我一下子愣住了,这孙飞干什么?公然顶我?正好一碗肉皮传到我的面前,我端起来对孙飞说:“你不吃肉皮是吧?”话还没说完,我猛地把一碗热烫的熟肉皮扣在了孙飞的脸上。
孙飞疼得跳了起来,我比他还快,飞起一脚,孙飞横着就撞到了对面的墙上!没等他爬起来,我已经到了他跟前,对着他贴着猪皮的脸就是两脚,伸手抓起他的头发向墙上猛撞!
张伟在后面抱住了我,不然孙飞可能得让我打死!
张伟说:“老大,轻点、轻点!可惜了那一大碗肉皮了。”
我看着堆坐在墙边的孙飞,他满脸是血,头上也是,孙飞伸手擦了一把脸,瞪着眼睛看着我,整个监房的人都呆在那里。
这时,后面的铁门开了,刘斌进来了。
“谁打架!还没吃饭就饱了?”刘斌看着孙飞的脸很气愤。
大家都按规矩靠墙蹲在地板上,这是警官进监的规矩。我也不例外地蹲在墙边,旁边就是张伟,张伟看了我一眼,举手对刘斌说:“报告刘管教,是王辉动手打孙飞!”
刘斌楞了一下,看着我说:“是吗?因为什么?”
我说:“也没有什么、什么原因,就是一点小事情。”我低下头。
刘斌说:“孙飞,你去洗洗脸,你,王辉,出去,到走廊蹲下。”
我起身走到走廊,蹲下,里面张伟对我眨了一下眼睛,我明白他的意思,刚刚他抢先报告,其实是埋下了一个我和他积怨的伏笔!

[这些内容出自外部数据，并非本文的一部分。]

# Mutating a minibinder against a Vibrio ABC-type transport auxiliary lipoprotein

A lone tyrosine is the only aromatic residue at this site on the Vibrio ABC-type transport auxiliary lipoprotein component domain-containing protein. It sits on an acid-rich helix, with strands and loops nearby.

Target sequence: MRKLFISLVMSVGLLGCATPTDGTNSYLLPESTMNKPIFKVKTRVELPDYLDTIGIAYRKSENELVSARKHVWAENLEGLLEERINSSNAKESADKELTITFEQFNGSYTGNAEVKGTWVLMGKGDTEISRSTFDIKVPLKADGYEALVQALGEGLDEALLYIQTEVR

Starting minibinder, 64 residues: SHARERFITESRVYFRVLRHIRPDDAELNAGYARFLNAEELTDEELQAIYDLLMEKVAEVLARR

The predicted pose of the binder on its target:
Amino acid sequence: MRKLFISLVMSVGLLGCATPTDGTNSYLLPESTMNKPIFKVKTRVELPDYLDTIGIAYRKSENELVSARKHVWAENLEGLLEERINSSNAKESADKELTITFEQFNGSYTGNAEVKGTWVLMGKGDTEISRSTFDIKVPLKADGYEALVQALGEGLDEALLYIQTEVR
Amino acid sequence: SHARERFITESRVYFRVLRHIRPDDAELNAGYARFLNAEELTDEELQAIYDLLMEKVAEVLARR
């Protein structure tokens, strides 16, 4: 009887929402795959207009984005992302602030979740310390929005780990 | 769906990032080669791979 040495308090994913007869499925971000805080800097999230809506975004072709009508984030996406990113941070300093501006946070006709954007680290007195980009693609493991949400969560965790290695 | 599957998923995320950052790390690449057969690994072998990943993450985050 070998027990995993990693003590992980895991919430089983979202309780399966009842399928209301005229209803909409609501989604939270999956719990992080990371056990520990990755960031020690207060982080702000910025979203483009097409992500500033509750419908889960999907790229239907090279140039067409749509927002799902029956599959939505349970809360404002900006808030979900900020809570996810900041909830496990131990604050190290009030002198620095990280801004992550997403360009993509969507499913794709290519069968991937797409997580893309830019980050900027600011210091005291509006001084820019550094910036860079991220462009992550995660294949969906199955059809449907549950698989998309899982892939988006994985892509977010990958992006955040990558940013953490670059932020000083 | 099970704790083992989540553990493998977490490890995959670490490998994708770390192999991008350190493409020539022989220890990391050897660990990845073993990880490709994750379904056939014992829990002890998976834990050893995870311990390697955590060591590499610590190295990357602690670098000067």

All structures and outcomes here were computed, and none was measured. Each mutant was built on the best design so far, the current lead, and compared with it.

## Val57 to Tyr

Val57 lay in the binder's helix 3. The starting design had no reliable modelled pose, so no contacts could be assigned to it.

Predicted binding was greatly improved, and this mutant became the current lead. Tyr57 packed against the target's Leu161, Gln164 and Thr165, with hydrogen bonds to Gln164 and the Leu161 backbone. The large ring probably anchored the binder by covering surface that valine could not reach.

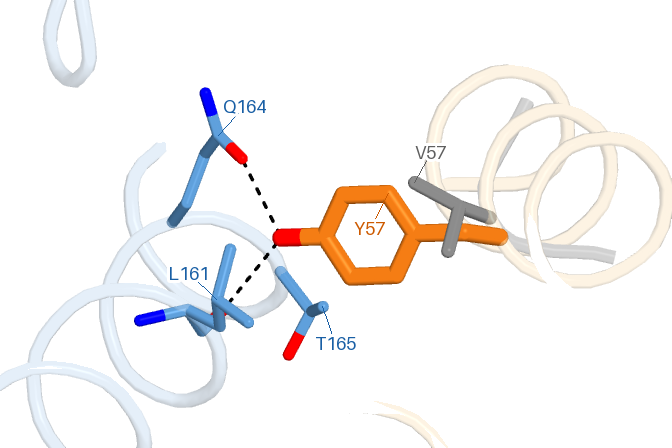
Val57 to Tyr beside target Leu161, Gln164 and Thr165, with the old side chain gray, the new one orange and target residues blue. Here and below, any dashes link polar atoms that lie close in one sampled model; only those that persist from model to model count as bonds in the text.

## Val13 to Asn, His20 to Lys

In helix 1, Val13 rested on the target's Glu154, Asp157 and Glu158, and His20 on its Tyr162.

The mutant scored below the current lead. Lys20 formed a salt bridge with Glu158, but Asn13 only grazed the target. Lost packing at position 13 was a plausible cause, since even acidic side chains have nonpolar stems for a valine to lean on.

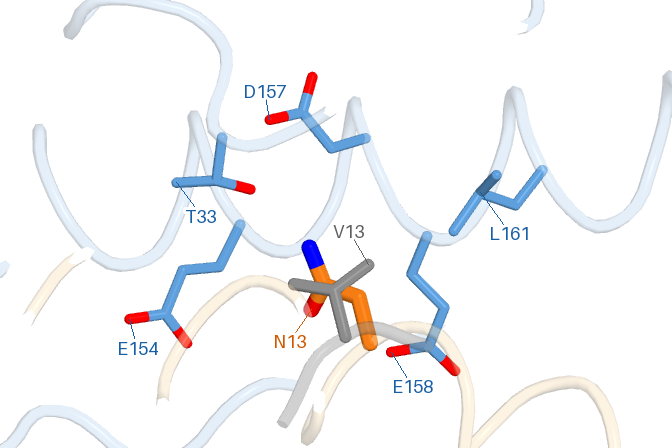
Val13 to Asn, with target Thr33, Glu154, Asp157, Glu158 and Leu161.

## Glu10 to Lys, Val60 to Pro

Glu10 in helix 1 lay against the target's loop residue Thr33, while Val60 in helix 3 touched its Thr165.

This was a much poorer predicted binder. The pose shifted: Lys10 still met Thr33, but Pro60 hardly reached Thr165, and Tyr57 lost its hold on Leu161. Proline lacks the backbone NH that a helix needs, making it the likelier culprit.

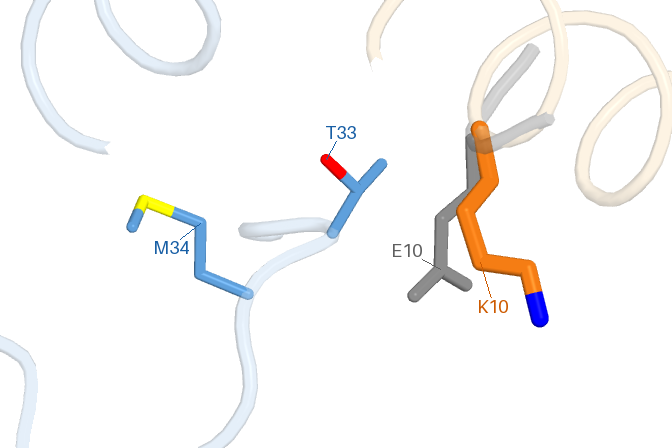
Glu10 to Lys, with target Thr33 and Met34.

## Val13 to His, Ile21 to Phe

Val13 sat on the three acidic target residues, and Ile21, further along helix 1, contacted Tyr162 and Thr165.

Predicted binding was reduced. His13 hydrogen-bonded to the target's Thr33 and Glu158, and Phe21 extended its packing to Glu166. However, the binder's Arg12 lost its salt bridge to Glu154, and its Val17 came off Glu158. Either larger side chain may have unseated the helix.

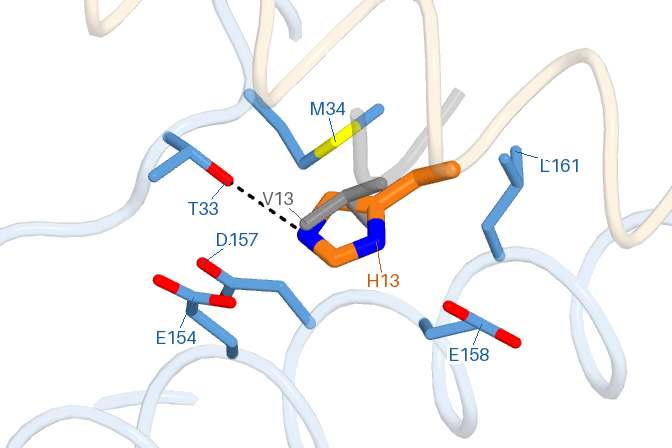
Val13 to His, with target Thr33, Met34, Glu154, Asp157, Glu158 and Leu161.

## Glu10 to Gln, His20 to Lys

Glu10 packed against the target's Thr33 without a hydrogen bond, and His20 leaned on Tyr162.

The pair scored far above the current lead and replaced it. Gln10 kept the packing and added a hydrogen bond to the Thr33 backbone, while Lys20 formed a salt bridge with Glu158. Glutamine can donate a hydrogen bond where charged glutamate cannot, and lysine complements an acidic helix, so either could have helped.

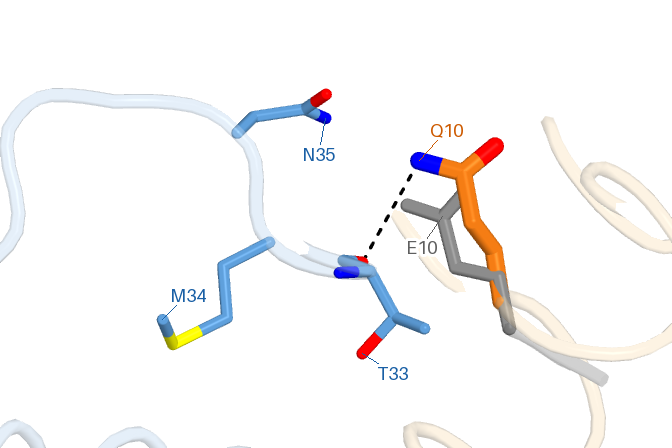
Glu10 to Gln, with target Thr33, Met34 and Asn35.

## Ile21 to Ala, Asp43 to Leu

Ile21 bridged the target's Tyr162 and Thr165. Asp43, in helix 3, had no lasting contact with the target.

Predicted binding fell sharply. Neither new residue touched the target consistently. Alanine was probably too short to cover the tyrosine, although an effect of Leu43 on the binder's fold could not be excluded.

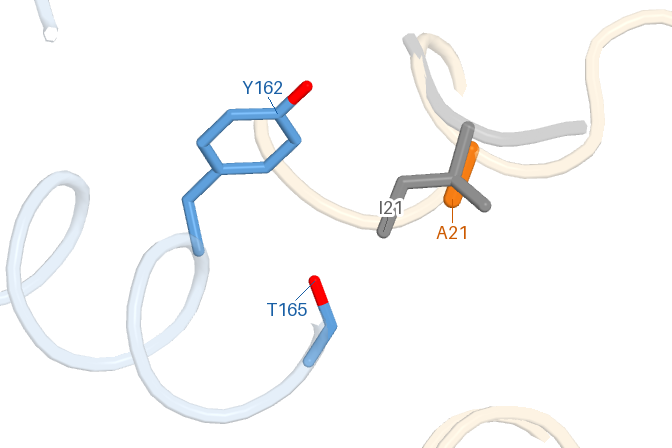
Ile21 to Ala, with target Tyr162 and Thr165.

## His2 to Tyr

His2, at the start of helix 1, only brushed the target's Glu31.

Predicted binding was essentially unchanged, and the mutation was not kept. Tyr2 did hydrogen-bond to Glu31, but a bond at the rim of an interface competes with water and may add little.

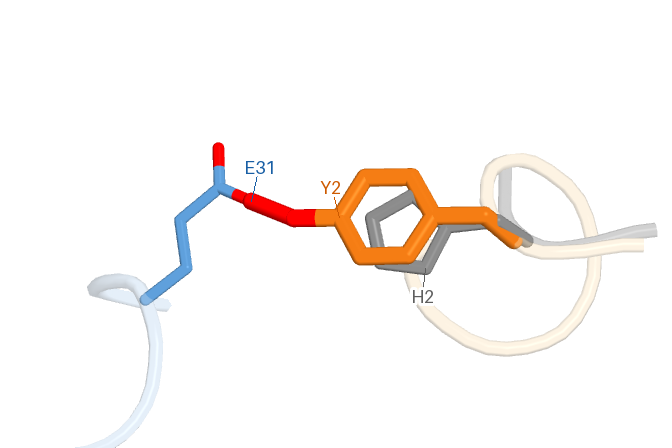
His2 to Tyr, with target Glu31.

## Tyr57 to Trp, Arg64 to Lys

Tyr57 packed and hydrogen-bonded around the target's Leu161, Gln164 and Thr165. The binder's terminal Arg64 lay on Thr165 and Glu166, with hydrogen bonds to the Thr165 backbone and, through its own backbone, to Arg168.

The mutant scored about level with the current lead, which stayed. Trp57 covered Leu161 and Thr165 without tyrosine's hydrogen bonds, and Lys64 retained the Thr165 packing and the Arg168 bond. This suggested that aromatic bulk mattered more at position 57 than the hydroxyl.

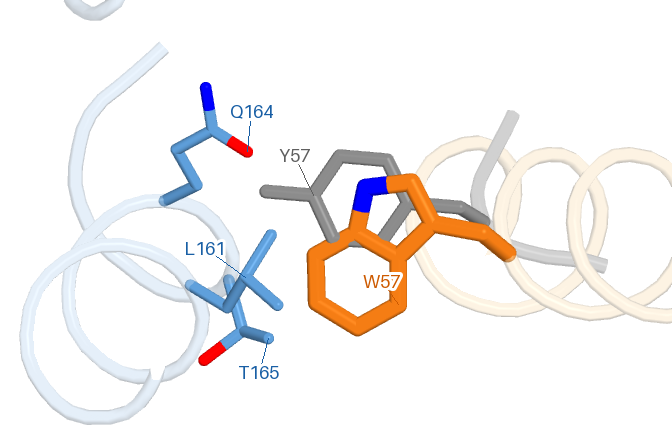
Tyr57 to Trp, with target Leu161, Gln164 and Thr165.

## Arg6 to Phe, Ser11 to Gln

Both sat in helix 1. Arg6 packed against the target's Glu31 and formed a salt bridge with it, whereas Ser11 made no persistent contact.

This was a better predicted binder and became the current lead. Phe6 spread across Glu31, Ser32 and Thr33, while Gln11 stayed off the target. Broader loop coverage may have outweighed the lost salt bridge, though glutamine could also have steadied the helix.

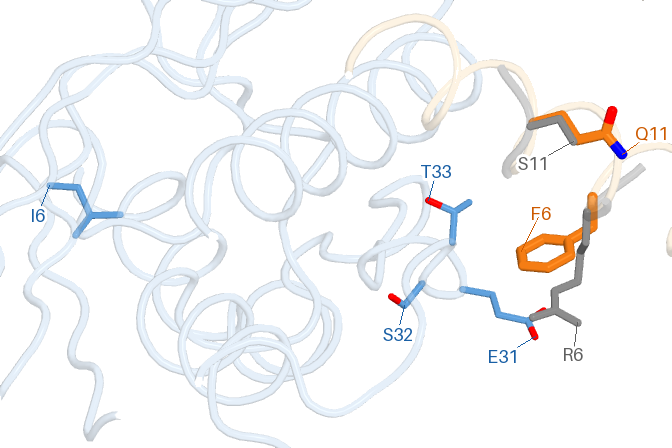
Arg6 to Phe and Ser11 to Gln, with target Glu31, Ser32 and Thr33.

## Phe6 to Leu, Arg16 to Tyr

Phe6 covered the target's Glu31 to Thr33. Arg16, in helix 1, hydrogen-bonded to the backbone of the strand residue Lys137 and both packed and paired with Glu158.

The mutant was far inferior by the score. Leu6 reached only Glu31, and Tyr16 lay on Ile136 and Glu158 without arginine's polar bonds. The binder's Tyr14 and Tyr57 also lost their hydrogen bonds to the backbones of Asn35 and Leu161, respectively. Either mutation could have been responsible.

孙飞把脸上和头上的血洗干净也被刘斌带出来蹲在走廊,刘斌订立咣当锁好了监房门,对我们两个说:“走吧!”
我们一前一后朝警官办公室走去,到了办公室,我和孙飞靠墙蹲下了,刘斌站在我俩面前,说道:“怎么回事?谁先说?”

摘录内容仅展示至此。